Many small arts and crafts business owners pay for inventory and supplies purchases using a credit card. If you use computerized accounting software to keep your books, you may want to enter these purchases into your company file when you make them. This gives you a running balance of how much you spent each month on purchases so your monthly credit card statement won’t be a horrifying surprise.
Entering Business Purchases Made With Credit Cards
Most boxed accounting software systems have an option allowing you to make credit card transaction entries as they happen rather than waiting until you get your statement the next month. If you use this software option, keep your books straight by making sure you follow through in entering the purchases and the payment using the method in your software’s instructions.

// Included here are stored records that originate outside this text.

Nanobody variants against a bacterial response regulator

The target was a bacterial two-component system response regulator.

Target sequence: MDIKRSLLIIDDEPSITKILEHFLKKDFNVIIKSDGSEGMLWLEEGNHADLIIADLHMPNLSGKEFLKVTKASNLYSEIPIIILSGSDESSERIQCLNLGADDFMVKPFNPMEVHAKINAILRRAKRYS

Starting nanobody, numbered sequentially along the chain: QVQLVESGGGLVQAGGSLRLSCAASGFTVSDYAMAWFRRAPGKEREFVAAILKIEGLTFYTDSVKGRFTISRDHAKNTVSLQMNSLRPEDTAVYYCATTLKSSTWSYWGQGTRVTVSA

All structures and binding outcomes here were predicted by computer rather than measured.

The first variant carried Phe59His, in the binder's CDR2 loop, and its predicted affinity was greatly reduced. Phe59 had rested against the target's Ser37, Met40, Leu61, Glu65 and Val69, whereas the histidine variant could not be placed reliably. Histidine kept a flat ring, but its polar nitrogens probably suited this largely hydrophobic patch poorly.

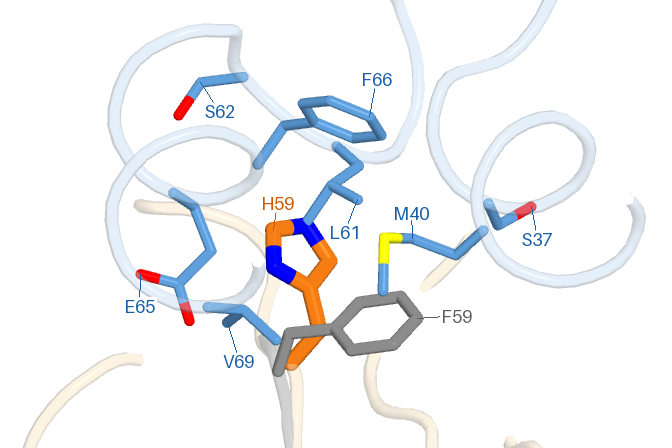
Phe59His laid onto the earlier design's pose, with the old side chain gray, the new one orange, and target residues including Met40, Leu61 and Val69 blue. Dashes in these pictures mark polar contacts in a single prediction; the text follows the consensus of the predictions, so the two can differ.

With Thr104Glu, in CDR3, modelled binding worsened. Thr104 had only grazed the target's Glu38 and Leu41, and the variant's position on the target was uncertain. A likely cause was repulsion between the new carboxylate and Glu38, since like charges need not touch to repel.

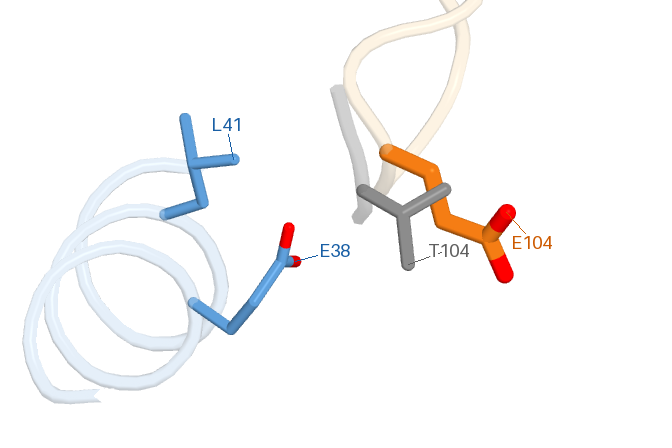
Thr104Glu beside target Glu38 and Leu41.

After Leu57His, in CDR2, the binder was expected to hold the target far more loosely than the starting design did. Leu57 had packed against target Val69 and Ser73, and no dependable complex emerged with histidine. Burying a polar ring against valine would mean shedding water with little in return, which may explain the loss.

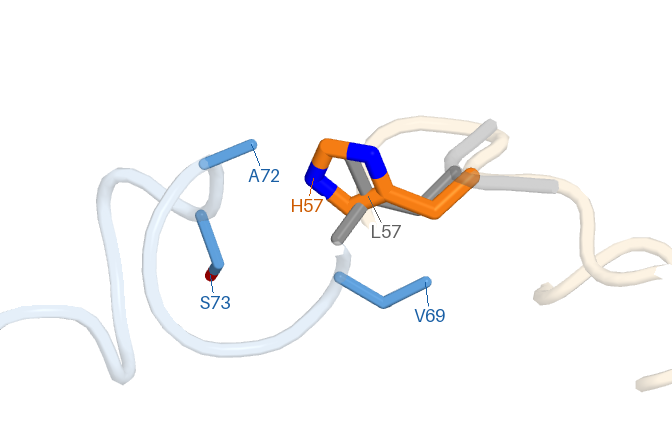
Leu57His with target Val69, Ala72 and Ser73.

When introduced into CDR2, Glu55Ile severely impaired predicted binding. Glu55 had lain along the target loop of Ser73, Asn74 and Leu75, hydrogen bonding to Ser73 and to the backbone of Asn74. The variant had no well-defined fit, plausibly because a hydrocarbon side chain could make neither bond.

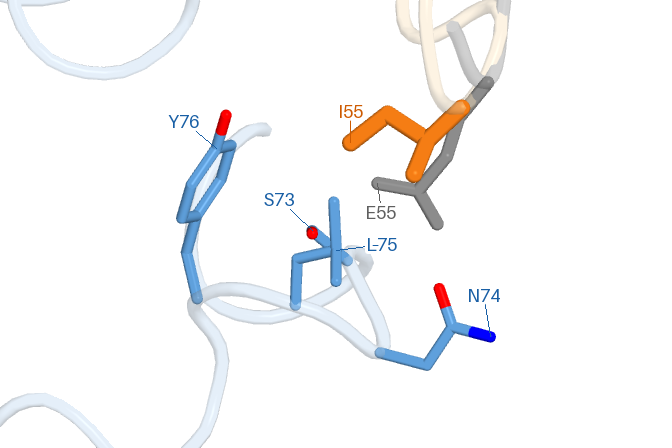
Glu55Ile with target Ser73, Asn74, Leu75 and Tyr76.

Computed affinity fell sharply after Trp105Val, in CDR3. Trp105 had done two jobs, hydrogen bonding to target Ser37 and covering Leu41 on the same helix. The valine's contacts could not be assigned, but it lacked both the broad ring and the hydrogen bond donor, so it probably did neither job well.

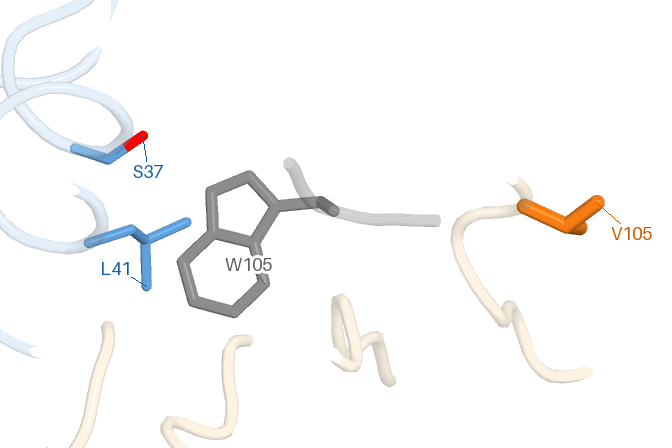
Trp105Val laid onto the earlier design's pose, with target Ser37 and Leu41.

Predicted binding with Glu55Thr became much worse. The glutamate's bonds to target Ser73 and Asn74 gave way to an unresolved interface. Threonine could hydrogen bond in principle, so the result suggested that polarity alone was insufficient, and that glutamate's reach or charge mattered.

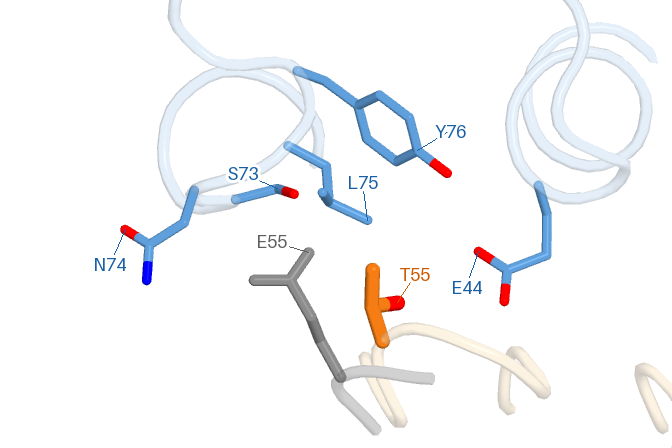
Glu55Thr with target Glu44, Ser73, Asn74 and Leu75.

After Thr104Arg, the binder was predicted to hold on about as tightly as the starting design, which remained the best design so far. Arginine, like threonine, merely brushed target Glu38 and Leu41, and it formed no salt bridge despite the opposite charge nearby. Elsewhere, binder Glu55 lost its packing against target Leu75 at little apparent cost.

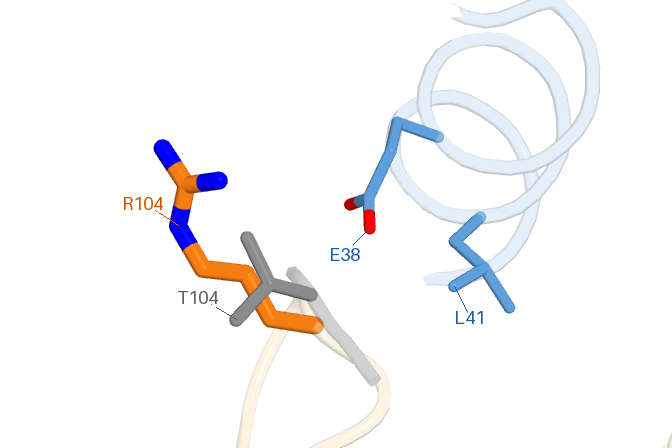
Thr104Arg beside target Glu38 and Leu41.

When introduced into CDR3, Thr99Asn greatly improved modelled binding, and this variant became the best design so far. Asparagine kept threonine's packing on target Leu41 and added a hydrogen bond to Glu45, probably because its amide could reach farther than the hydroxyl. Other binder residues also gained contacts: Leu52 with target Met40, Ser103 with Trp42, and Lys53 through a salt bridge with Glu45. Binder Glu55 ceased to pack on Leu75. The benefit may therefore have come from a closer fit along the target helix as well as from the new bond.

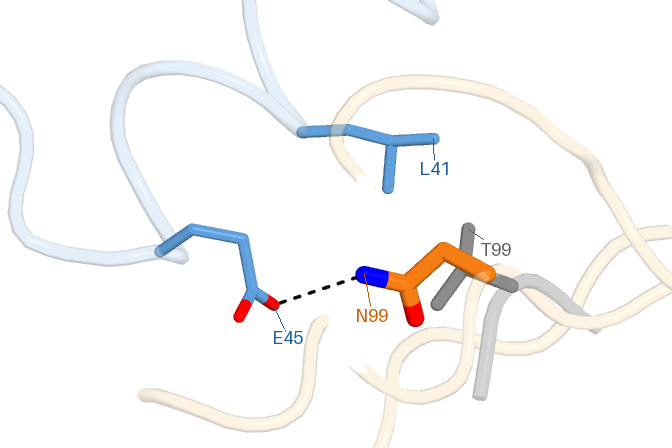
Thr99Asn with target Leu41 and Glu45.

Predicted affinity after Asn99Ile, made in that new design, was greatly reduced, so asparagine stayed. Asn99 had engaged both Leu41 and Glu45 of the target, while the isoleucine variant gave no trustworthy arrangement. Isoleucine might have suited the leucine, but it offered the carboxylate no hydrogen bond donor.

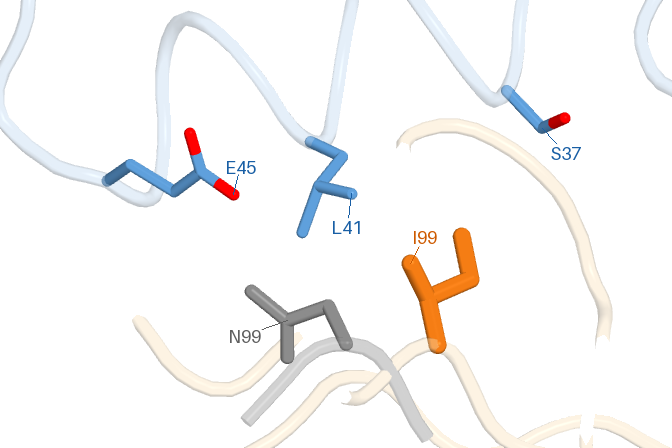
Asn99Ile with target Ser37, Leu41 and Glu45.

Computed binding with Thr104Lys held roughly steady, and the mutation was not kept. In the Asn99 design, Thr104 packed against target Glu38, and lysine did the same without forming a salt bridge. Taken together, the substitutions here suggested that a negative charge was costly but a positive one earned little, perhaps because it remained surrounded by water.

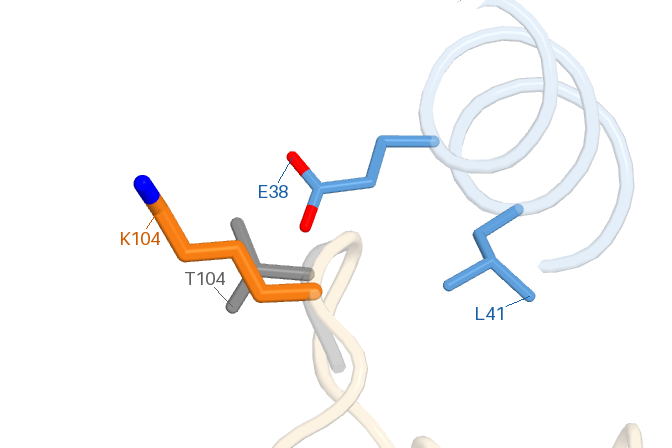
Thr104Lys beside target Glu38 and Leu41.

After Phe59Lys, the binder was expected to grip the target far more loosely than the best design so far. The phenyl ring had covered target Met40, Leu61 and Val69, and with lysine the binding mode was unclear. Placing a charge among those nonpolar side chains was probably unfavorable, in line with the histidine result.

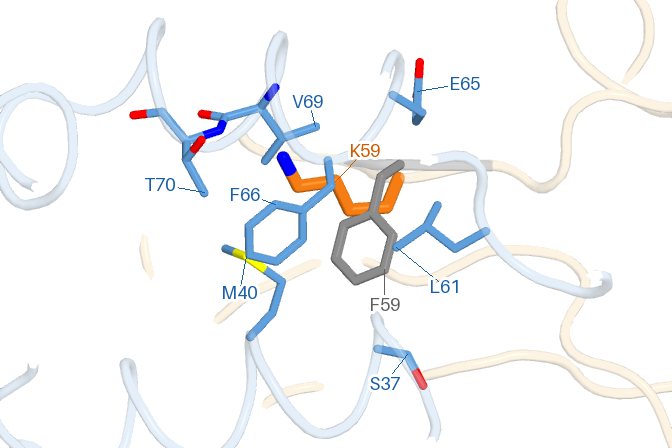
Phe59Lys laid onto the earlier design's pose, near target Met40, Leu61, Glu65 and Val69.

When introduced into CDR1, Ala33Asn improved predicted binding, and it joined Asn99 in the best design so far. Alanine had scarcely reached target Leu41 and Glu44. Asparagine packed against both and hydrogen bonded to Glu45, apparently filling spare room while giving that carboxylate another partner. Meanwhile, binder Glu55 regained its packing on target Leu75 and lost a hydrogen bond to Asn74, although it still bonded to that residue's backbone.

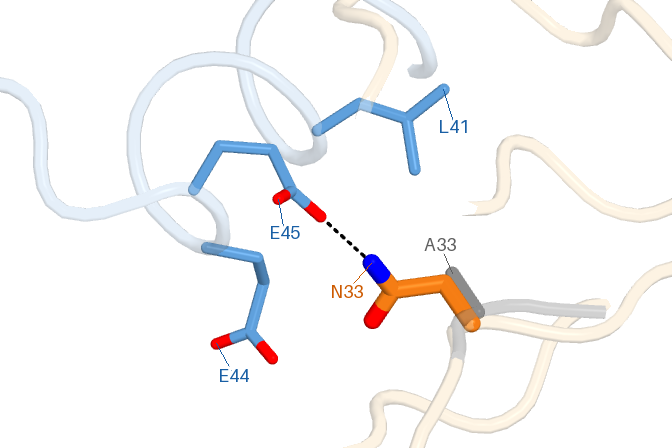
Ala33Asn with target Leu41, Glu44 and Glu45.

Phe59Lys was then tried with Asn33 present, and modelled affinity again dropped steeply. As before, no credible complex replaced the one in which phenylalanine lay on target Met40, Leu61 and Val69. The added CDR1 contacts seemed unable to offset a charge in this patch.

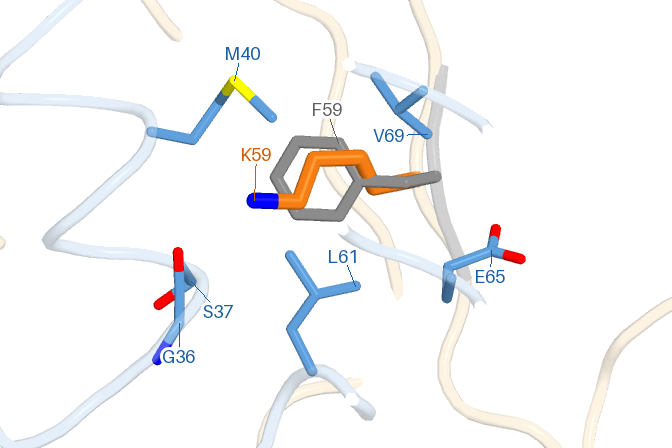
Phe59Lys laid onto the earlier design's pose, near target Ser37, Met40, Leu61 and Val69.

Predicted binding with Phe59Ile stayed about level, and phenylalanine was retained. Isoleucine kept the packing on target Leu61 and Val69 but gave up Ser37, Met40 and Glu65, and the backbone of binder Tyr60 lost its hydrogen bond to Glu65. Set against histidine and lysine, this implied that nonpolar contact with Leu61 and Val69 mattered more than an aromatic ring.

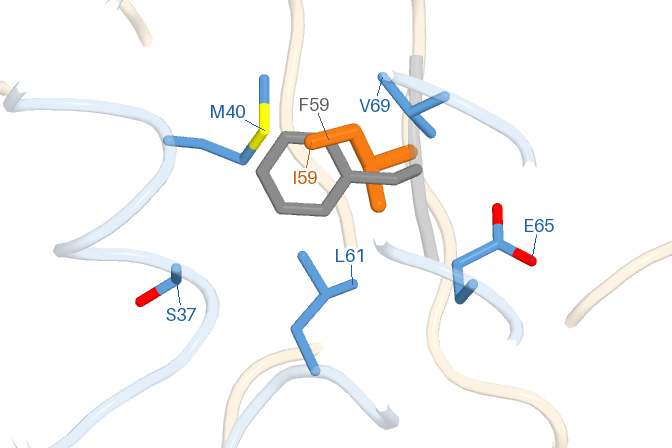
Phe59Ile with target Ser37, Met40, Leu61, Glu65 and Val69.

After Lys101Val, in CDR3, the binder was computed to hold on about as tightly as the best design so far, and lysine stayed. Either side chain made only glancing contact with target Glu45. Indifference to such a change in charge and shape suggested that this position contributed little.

Every software package is slightly different, but the usual procedure is to split each individual credit card purchase between expense categories with the total amount of the purchase automatically going to a short term liability in your chart of accounts such as Credit Card to Due to Credit Card – whatever you named it when you set up your chart of accounts.
Here’s how it works:
On Monday you go to the office supply store to purchase packing material for customer orders and a cartridge for your business laser printer. The total cost was $110; $30 was for the packing material, the rest is for sales tax and the printer cartridge. You’ll take $30 to Shipping Costs and the rest to Office Supplies.
Some businesses like to break out their sales tax into a separate expense account, others just add it to the largest expense on the invoice. Tax-wise either way is ok. Your software automatically takes the total amount charged to your short term liability credit card payable account. You continue doing the same all month as you pay for business purchases with your credit card.
Paying Business Credit Card Statements
What causes problems is if the credit card bill is paid like a regular invoice when you receive it. For example, you get the bill and just write a check to the credit card company without associating it with the transactions you’ve already entered. Problems also arise if you forget to enter all of your charges during the month prior to paying the bill. With either situation, your balance sheet or income statement accounts are going to be skewed.
If this is a method you want to use, just make sure you are committed to following it through by entering all credit card transactions and associating the payment with the entered transactions. Your accounting software will have step-by-step instructions on how to do both.